-- Task brief --
Look through the data below for the line with "All structures and binding outcomes", and transcribe it exactly together with each line after it up to and including the line with "Isoleucine in place of heavy Leu57, near". Give nothing else.
*** Information given
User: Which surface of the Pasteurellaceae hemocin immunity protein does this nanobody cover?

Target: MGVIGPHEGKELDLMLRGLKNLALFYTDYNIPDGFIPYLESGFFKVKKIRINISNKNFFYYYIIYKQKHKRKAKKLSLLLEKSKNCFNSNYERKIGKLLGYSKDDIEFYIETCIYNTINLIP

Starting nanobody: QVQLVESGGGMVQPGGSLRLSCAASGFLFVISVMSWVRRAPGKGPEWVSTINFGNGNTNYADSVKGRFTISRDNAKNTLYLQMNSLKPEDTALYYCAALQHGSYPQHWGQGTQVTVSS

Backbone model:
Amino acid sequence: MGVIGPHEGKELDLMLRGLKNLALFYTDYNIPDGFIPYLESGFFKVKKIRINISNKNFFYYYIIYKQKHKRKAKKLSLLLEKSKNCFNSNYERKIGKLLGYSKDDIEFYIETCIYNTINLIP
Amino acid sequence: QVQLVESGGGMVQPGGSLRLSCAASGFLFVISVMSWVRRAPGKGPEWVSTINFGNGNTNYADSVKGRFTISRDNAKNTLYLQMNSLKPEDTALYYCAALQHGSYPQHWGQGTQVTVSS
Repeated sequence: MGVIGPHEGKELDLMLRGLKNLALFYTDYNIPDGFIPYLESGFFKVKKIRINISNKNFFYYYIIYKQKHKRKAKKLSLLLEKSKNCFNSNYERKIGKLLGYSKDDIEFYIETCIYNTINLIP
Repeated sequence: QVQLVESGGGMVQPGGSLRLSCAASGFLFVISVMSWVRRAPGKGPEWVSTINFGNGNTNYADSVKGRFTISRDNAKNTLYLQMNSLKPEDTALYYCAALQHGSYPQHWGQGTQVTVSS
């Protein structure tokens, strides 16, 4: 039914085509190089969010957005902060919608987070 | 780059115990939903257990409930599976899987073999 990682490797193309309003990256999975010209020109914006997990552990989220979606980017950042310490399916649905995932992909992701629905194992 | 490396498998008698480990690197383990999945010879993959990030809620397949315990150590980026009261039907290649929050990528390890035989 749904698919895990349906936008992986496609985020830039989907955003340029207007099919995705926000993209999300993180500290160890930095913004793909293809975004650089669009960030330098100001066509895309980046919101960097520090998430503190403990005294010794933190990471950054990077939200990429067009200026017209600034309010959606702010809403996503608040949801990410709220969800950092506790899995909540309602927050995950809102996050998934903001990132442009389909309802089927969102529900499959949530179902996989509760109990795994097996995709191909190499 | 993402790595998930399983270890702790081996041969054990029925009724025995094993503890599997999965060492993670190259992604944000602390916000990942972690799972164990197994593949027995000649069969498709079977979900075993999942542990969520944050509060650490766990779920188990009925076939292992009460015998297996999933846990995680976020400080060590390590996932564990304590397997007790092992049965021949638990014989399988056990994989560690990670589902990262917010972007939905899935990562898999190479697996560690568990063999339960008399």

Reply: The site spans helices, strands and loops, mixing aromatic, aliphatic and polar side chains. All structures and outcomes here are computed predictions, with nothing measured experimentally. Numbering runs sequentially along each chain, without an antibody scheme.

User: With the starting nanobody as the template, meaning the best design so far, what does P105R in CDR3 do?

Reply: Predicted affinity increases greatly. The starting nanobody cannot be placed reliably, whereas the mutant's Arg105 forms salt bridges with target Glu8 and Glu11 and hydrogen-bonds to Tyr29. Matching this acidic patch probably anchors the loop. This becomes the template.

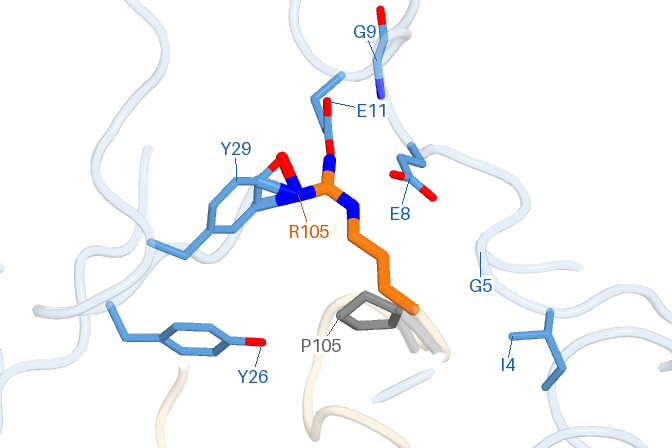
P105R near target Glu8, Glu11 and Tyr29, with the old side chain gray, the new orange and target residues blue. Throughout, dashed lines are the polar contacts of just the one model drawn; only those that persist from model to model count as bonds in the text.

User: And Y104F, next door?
******
*** Information given
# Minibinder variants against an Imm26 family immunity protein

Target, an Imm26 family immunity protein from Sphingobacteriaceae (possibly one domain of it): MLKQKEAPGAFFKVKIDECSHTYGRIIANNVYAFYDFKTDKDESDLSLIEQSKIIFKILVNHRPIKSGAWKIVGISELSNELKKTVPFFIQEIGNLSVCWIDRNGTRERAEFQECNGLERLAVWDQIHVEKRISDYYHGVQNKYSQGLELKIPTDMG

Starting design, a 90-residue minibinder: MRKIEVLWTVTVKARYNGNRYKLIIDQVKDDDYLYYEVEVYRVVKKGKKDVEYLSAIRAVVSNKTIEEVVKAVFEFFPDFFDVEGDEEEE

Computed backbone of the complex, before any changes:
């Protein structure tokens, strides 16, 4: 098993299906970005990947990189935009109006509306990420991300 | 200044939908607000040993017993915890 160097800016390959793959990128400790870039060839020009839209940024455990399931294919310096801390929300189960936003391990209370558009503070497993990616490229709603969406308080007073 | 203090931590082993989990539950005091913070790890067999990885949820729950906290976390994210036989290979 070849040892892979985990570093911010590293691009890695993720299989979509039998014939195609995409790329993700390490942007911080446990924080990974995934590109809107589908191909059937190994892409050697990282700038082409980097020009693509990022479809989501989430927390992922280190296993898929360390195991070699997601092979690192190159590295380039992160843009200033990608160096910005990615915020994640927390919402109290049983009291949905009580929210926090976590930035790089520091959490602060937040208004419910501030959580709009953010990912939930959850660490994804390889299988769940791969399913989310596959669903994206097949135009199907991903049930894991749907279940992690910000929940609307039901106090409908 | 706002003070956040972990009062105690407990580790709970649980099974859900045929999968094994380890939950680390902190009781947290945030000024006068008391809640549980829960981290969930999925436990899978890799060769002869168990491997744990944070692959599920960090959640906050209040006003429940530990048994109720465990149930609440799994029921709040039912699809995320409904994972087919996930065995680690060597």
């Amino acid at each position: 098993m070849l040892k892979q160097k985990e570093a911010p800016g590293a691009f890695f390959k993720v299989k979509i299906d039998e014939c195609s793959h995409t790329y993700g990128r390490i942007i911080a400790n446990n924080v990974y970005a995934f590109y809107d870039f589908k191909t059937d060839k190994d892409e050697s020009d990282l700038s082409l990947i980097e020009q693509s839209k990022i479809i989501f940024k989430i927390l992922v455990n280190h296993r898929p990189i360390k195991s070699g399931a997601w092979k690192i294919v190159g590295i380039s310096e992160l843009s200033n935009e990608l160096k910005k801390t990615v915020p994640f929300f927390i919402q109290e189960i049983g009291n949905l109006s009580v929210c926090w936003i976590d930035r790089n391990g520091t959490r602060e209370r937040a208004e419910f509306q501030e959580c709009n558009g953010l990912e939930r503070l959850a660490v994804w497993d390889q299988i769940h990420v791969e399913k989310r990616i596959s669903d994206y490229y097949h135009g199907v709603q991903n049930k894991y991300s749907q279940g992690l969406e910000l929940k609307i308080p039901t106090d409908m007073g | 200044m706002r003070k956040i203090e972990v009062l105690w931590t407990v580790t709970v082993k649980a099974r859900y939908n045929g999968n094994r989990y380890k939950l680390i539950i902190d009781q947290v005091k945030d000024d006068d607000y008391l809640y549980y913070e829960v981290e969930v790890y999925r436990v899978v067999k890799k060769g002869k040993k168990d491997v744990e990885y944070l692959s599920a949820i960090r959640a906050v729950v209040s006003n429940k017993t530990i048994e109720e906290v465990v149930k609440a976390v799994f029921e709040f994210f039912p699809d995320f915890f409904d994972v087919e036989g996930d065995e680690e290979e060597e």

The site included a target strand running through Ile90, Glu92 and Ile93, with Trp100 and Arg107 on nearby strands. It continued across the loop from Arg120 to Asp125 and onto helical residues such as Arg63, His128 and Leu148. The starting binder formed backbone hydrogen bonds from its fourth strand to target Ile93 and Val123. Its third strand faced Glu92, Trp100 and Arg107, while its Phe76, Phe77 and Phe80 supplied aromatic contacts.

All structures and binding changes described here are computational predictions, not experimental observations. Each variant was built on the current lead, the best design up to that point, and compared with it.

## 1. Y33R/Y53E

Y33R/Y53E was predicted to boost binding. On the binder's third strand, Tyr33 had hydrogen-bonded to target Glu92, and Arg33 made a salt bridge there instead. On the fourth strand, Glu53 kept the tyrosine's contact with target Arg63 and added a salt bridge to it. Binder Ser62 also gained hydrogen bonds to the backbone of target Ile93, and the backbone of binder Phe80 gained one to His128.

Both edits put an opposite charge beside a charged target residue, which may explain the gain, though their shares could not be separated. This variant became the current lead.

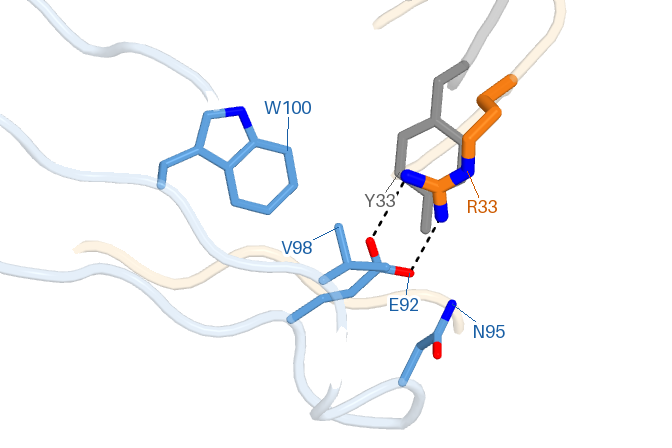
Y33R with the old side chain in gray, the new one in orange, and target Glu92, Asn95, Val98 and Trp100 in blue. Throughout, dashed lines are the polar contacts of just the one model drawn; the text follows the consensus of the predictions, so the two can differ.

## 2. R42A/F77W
******
*** Information given
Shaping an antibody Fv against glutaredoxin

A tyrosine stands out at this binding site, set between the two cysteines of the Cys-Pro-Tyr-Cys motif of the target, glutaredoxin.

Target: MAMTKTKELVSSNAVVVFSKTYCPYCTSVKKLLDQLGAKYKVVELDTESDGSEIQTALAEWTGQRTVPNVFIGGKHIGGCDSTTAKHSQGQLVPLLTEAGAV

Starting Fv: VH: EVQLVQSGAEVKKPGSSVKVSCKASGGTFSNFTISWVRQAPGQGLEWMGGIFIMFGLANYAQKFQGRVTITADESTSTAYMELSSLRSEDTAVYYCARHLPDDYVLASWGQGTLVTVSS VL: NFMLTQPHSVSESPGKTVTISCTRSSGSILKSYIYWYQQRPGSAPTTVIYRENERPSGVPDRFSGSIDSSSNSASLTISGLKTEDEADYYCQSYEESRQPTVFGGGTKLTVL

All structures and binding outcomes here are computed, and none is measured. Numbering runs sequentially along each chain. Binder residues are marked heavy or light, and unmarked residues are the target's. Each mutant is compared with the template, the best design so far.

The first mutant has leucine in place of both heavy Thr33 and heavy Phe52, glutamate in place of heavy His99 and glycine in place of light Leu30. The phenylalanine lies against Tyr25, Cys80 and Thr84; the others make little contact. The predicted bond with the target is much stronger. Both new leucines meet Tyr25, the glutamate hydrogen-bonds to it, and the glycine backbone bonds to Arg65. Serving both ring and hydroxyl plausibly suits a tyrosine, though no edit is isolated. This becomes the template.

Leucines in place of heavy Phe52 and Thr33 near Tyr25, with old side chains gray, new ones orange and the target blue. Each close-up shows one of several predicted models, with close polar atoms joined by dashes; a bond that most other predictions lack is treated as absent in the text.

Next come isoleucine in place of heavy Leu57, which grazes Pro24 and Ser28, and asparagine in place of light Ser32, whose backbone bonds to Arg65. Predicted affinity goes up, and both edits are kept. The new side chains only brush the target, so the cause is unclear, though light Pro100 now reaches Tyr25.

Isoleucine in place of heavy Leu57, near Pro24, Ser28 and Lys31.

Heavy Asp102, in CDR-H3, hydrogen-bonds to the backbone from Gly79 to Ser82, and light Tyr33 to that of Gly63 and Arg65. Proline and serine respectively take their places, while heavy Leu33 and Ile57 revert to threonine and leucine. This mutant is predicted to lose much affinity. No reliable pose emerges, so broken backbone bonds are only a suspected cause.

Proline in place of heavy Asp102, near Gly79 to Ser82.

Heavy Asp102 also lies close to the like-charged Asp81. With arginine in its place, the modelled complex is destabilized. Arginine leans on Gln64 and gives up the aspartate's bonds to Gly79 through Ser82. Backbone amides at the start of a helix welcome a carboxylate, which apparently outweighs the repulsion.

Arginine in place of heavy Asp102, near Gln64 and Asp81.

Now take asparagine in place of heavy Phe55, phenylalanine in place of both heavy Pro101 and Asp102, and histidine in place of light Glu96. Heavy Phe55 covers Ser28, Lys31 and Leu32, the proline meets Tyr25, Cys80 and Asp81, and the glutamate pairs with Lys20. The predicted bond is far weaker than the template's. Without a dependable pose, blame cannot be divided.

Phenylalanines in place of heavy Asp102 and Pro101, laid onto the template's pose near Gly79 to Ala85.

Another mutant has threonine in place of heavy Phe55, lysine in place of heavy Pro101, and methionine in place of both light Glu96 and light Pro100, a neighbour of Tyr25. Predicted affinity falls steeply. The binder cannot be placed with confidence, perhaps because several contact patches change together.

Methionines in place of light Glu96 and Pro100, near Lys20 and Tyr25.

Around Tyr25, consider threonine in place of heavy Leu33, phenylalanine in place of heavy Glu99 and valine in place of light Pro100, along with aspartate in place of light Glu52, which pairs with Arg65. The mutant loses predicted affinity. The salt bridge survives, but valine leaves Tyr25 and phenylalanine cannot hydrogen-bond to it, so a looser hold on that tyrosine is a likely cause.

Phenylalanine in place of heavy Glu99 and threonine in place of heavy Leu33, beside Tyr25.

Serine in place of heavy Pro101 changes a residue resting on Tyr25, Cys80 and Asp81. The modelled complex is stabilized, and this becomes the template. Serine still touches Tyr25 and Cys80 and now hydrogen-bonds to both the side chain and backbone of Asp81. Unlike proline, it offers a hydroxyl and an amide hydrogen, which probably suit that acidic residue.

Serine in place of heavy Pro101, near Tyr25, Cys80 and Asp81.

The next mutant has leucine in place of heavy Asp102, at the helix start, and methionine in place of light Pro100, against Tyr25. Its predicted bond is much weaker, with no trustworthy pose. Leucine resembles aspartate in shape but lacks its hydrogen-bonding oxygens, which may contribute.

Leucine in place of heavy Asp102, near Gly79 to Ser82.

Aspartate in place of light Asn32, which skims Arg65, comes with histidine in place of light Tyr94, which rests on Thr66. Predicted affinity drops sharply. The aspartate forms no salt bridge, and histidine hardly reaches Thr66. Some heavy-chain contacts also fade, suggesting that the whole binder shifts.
******
-- Task result --
All structures and binding outcomes here are computed, and none is measured. Numbering runs sequentially along each chain. Binder residues are marked heavy or light, and unmarked residues are the target's. Each mutant is compared with the template, the best design so far.

The first mutant has leucine in place of both heavy Thr33 and heavy Phe52, glutamate in place of heavy His99 and glycine in place of light Leu30. The phenylalanine lies against Tyr25, Cys80 and Thr84; the others make little contact. The predicted bond with the target is much stronger. Both new leucines meet Tyr25, the glutamate hydrogen-bonds to it, and the glycine backbone bonds to Arg65. Serving both ring and hydroxyl plausibly suits a tyrosine, though no edit is isolated. This becomes the template.

Leucines in place of heavy Phe52 and Thr33 near Tyr25, with old side chains gray, new ones orange and the target blue. Each close-up shows one of several predicted models, with close polar atoms joined by dashes; a bond that most other predictions lack is treated as absent in the text.

Next come isoleucine in place of heavy Leu57, which grazes Pro24 and Ser28, and asparagine in place of light Ser32, whose backbone bonds to Arg65. Predicted affinity goes up, and both edits are kept. The new side chains only brush the target, so the cause is unclear, though light Pro100 now reaches Tyr25.

Isoleucine in place of heavy Leu57, near Pro24, Ser28 and Lys31.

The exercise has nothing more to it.